INPUT FOR THIS TASK section start

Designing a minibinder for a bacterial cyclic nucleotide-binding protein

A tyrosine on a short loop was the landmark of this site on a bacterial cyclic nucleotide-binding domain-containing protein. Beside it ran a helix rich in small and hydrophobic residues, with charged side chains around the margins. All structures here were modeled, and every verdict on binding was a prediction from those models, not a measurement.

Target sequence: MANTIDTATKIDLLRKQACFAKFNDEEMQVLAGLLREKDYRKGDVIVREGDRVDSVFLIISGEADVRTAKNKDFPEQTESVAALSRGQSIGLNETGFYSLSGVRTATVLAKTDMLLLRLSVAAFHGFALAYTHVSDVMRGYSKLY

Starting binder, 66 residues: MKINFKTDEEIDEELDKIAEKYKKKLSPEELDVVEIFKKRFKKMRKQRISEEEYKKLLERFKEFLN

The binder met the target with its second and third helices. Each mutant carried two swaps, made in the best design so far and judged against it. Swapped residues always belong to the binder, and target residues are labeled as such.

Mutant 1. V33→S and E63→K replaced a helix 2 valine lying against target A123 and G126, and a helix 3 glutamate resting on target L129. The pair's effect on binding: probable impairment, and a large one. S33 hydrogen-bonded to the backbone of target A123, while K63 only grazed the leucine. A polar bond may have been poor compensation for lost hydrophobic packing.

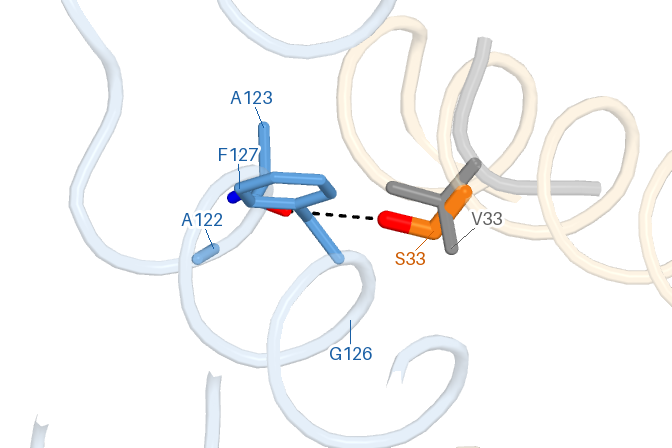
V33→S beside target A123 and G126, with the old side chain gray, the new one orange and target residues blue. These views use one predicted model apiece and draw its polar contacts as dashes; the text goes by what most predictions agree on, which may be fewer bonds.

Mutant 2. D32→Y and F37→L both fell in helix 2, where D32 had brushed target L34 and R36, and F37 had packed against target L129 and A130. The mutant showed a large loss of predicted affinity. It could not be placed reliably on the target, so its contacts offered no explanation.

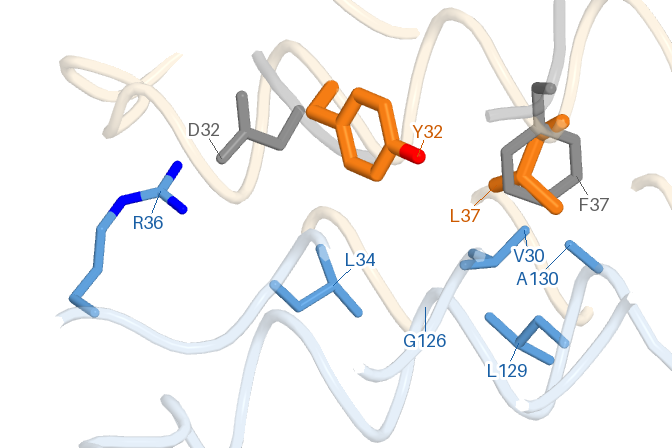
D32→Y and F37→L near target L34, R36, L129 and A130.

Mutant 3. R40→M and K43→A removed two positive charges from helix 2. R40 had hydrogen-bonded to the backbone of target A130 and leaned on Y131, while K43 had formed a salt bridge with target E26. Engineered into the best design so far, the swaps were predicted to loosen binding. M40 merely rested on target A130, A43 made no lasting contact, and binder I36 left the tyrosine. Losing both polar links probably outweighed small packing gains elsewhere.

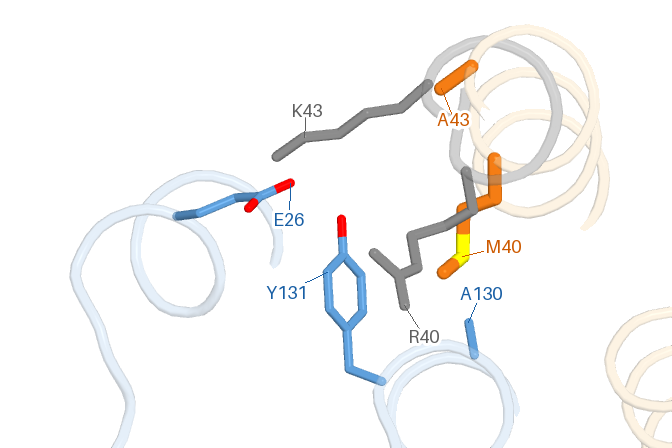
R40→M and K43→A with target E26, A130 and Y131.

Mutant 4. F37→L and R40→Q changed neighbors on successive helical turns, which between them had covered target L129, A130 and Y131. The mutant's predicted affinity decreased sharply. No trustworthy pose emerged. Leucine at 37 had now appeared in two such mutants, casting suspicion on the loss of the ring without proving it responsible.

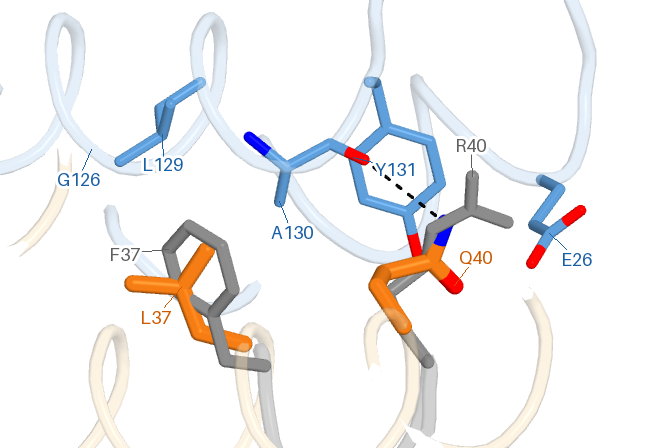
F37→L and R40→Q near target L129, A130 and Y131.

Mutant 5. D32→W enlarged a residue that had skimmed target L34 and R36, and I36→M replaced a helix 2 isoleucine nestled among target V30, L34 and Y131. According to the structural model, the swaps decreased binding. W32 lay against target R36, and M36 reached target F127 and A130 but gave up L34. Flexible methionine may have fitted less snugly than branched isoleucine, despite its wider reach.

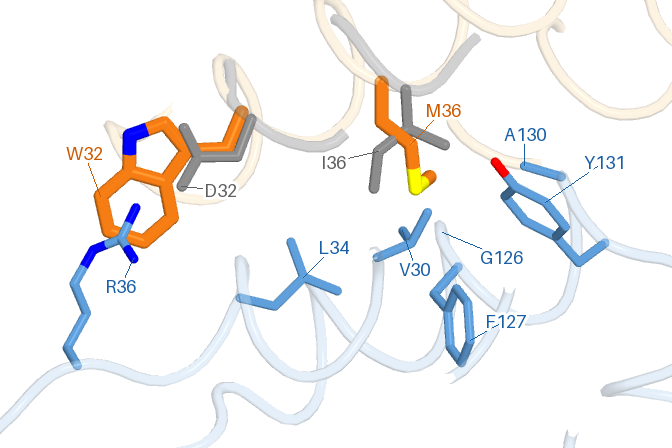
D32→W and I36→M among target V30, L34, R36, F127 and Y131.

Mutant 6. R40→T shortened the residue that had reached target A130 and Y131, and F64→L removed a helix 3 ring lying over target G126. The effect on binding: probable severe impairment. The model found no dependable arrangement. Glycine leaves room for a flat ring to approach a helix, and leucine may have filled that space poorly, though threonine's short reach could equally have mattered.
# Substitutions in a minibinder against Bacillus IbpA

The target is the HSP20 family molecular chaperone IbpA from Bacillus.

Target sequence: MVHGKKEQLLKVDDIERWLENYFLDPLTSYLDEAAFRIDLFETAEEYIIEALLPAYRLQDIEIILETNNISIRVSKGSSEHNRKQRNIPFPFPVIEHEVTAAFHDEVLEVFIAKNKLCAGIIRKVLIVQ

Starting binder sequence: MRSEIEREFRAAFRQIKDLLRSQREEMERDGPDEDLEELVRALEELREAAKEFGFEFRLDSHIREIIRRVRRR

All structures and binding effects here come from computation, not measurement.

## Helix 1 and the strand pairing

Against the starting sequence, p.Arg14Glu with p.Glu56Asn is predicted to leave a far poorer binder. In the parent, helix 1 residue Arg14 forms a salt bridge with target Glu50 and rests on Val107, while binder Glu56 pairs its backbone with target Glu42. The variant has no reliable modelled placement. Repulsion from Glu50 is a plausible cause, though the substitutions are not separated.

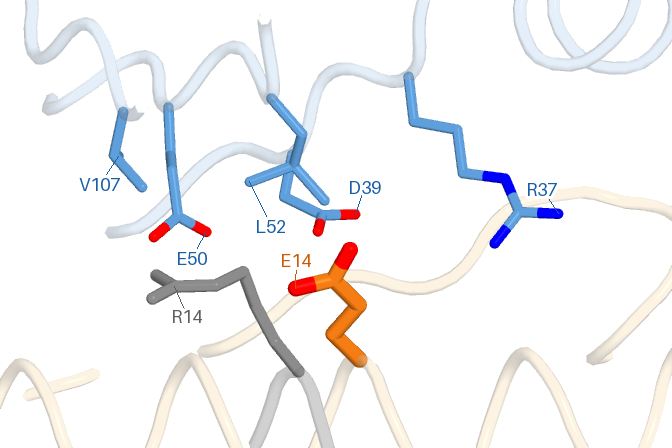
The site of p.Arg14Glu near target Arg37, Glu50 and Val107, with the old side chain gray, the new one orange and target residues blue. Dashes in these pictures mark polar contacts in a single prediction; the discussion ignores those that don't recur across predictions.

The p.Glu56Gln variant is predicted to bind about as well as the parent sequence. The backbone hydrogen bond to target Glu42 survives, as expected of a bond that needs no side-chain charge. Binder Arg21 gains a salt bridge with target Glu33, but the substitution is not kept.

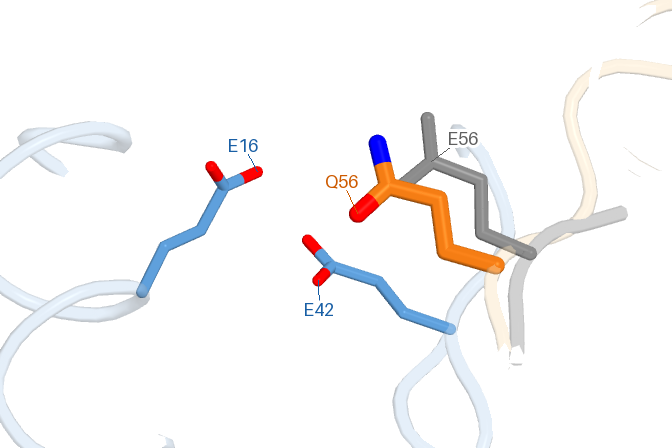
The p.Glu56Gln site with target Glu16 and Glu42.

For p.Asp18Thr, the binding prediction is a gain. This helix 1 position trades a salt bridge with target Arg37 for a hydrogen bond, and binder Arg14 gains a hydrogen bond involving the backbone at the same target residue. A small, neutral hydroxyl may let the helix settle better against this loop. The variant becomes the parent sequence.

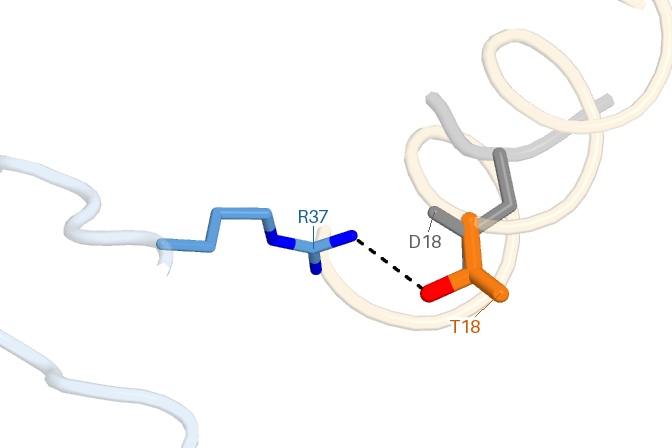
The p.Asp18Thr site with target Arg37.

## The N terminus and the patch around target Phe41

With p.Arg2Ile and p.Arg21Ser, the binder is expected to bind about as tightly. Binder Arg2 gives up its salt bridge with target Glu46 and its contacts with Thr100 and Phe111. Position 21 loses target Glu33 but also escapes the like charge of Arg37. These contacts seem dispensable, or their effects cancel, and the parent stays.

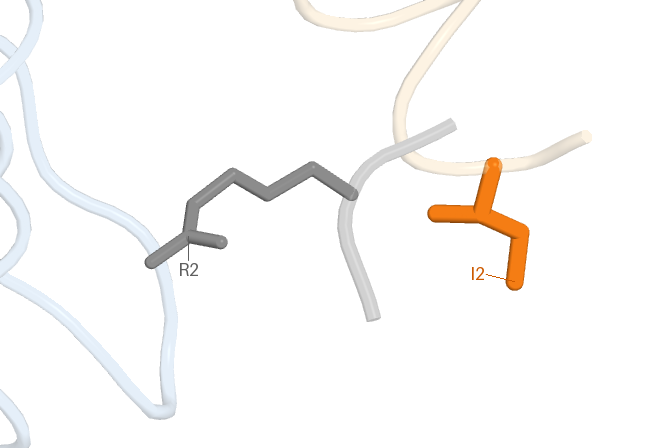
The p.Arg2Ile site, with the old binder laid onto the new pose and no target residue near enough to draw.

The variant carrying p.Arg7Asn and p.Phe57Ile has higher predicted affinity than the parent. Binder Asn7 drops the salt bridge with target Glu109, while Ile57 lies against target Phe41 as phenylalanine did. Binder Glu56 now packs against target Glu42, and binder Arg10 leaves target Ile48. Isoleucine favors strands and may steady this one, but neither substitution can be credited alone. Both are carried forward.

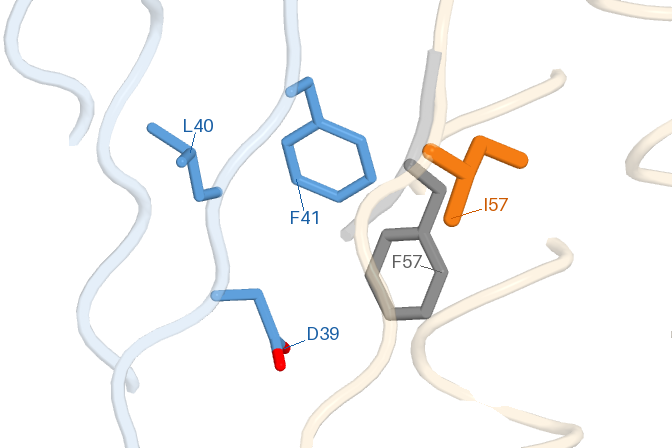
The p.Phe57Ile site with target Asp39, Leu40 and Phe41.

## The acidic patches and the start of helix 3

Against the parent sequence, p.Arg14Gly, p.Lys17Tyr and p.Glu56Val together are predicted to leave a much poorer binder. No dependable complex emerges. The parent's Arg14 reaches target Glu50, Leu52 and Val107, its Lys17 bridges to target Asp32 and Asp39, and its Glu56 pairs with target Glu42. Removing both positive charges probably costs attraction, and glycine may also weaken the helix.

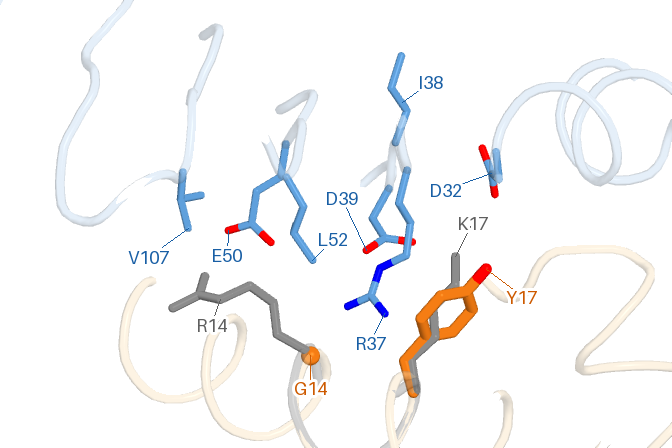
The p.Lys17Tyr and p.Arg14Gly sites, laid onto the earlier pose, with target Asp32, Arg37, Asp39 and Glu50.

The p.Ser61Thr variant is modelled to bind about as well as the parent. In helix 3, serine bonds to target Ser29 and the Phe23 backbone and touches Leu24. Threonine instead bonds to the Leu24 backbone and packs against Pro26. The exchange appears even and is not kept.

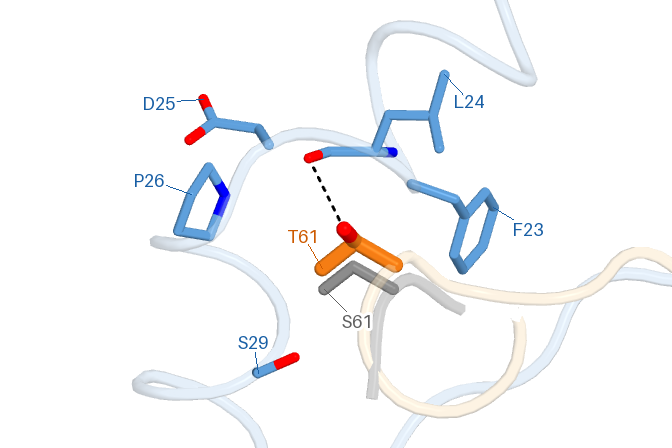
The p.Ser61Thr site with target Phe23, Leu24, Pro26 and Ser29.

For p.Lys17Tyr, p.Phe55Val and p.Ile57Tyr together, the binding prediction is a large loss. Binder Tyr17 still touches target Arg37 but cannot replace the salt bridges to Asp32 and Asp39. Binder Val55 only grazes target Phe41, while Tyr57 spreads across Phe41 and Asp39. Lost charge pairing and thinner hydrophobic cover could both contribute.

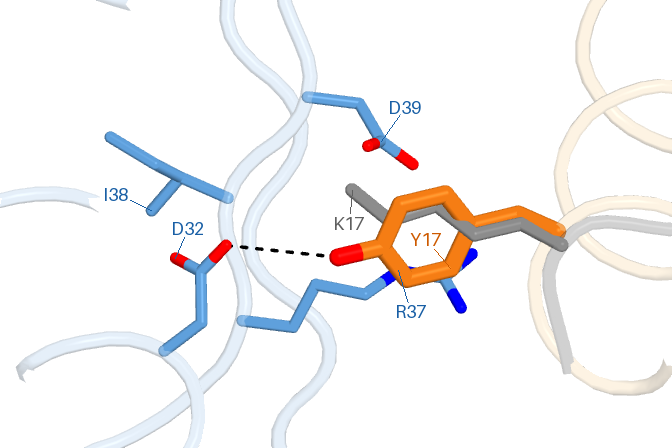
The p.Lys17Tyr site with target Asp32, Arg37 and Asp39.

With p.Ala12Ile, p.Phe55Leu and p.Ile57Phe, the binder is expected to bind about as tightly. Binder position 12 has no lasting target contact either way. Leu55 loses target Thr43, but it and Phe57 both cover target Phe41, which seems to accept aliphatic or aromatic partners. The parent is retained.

INPUT FOR THIS TASK section end

* _WHAT YOU ARE ASKED TO DO_
Between and including the line above that contains "The p.Lys17Tyr and" and the line that contains "The p.Lys17Tyr site", restate every line word for word. Pictures stay out.

* _TASK OUTPUT_
The p.Lys17Tyr and p.Arg14Gly sites, laid onto the earlier pose, with target Asp32, Arg37, Asp39 and Glu50.

The p.Ser61Thr variant is modelled to bind about as well as the parent. In helix 3, serine bonds to target Ser29 and the Phe23 backbone and touches Leu24. Threonine instead bonds to the Leu24 backbone and packs against Pro26. The exchange appears even and is not kept.

The p.Ser61Thr site with target Phe23, Leu24, Pro26 and Ser29.

For p.Lys17Tyr, p.Phe55Val and p.Ile57Tyr together, the binding prediction is a large loss. Binder Tyr17 still touches target Arg37 but cannot replace the salt bridges to Asp32 and Asp39. Binder Val55 only grazes target Phe41, while Tyr57 spreads across Phe41 and Asp39. Lost charge pairing and thinner hydrophobic cover could both contribute.

The p.Lys17Tyr site with target Asp32, Arg37 and Asp39.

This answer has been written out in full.